Seven journalism students at the University of Montana are filling a big hole left in the nearby town of Dutton (pop. 372), after its newspaper folded about five years ago.

The Rural News Network (RNN) class, taught by Keith Graham and Courtney Lowery, is working hard to provide Dutton, and other rural towns, with an online newspaper. The plan is to eventually let the townspeople take over as reporters, editors and photographers.

“As far as we know, no one has done this exact kind of thing,” says Graham, an associate professor of photojournalism at the university’s School of Journalism. “We’re building everything from the ground up.

With the help of a $12,000 “New Voices” grant from J-Lab (The Institute for Interactive Journalism at the University of Maryland), this “hyperlocal citizen journalism initiative” allowed the RNN students to travel three hours each way to Dutton for scouting and content-gathering trips.

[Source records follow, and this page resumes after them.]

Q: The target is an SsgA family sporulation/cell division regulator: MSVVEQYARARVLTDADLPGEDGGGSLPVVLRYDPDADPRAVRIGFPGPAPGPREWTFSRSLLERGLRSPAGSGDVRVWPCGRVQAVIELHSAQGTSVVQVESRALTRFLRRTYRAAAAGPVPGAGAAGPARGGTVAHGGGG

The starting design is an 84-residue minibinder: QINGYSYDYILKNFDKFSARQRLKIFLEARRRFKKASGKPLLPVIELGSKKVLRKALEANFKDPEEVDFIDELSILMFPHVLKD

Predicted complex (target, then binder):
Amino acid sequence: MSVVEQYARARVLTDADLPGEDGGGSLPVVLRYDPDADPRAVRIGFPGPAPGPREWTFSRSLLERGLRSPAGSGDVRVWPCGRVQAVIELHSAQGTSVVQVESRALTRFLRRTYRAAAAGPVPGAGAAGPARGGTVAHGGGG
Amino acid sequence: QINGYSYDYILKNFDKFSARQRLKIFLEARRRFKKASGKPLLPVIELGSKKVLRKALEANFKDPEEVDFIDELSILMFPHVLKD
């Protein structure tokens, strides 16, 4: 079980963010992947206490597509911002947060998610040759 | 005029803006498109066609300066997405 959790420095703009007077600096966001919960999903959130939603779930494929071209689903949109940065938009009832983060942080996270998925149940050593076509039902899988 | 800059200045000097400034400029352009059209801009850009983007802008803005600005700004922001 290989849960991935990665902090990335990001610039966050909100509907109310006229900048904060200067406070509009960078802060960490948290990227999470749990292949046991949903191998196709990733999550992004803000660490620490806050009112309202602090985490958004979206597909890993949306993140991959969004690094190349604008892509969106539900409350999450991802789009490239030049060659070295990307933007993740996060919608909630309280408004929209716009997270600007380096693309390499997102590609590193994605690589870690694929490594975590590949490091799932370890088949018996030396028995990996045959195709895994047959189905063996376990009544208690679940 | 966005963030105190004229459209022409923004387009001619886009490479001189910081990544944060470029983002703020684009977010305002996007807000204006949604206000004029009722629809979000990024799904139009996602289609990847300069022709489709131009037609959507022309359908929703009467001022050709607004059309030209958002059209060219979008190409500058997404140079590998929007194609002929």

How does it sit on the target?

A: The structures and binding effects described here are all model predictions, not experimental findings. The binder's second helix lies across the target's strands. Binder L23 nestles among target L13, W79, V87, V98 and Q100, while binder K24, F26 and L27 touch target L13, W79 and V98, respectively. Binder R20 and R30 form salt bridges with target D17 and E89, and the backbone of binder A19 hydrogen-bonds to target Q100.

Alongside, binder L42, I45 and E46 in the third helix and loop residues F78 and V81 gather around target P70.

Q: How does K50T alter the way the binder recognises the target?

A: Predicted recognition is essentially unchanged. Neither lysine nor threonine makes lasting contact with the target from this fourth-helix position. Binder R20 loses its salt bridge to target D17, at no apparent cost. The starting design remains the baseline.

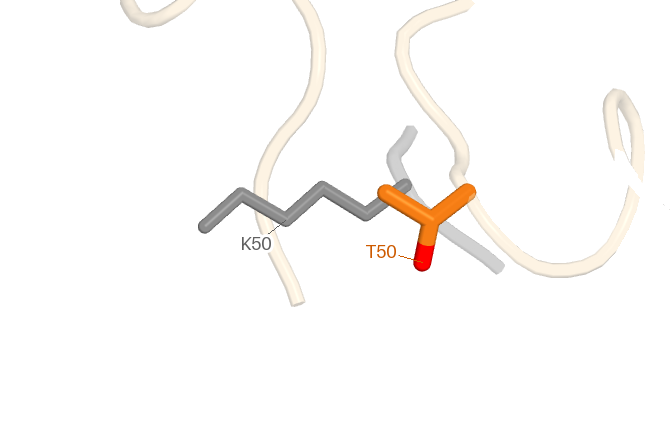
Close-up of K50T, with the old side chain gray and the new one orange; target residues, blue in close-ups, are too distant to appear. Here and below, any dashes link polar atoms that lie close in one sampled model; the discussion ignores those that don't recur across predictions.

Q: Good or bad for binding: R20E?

Graham says he was “stunned” when 80 people showed up at the first town meeting. The class attended the meeting to get a sense of what residents wanted to see in their online paper. From that experience, students got a firsthand view of just how important communication is, even in the smallest of towns.

“I think when some people think of photojournalism, there is this grand idea of foreign countries, conflict zones and just dramatic scenes in general,” writes Sarah Welliver, one of three photojournalism students in Graham’s class, in an e-mail. “I think that by focusing a lot on these big stories…we forget about the stories that are just as important and affect people from all over the United States in rural areas. Montana is 75 percent rural, but the news coverage in this state barely taps into the lives of these people who are struggling to keep their communities alive.”

The upper-level course, which was first offered in fall 2006, is the brainchild of Lowery, an alum and managing editor of newwest.net (“The voice of the Rocky Mountains”). In the multifaceted class, students cover photojournalism, print and broadcast news, and production disciplines. Students have worked on a number of stories, including a football game during homecoming weekend, the closing of a local café and two of the town’s grain co-ops.

Graham expects the site—rnnonline.org—to launch in March and hopes to expand RNN coverage to seven towns.

With more grant money, Graham hopes to acquire more gear. “What I’d love to do is buy the town a little point-and-shoot digital camera,” he says. In that sense, the townspeople will be following suit with the photojournalism program at Montana, which is shifting to a 100 percent digital environment by fall 2007, when the journalism school’s new facility will be complete.

“I think this project can be just as much about the eyes of the community as it is about the voices of the community,” writes Danny Lester, another photojournalism major in the class and the design director of the Web site. “Anyone who would like to contribute images will be encouraged to, and hopefully, we’ll discover some citizen photojournalists.”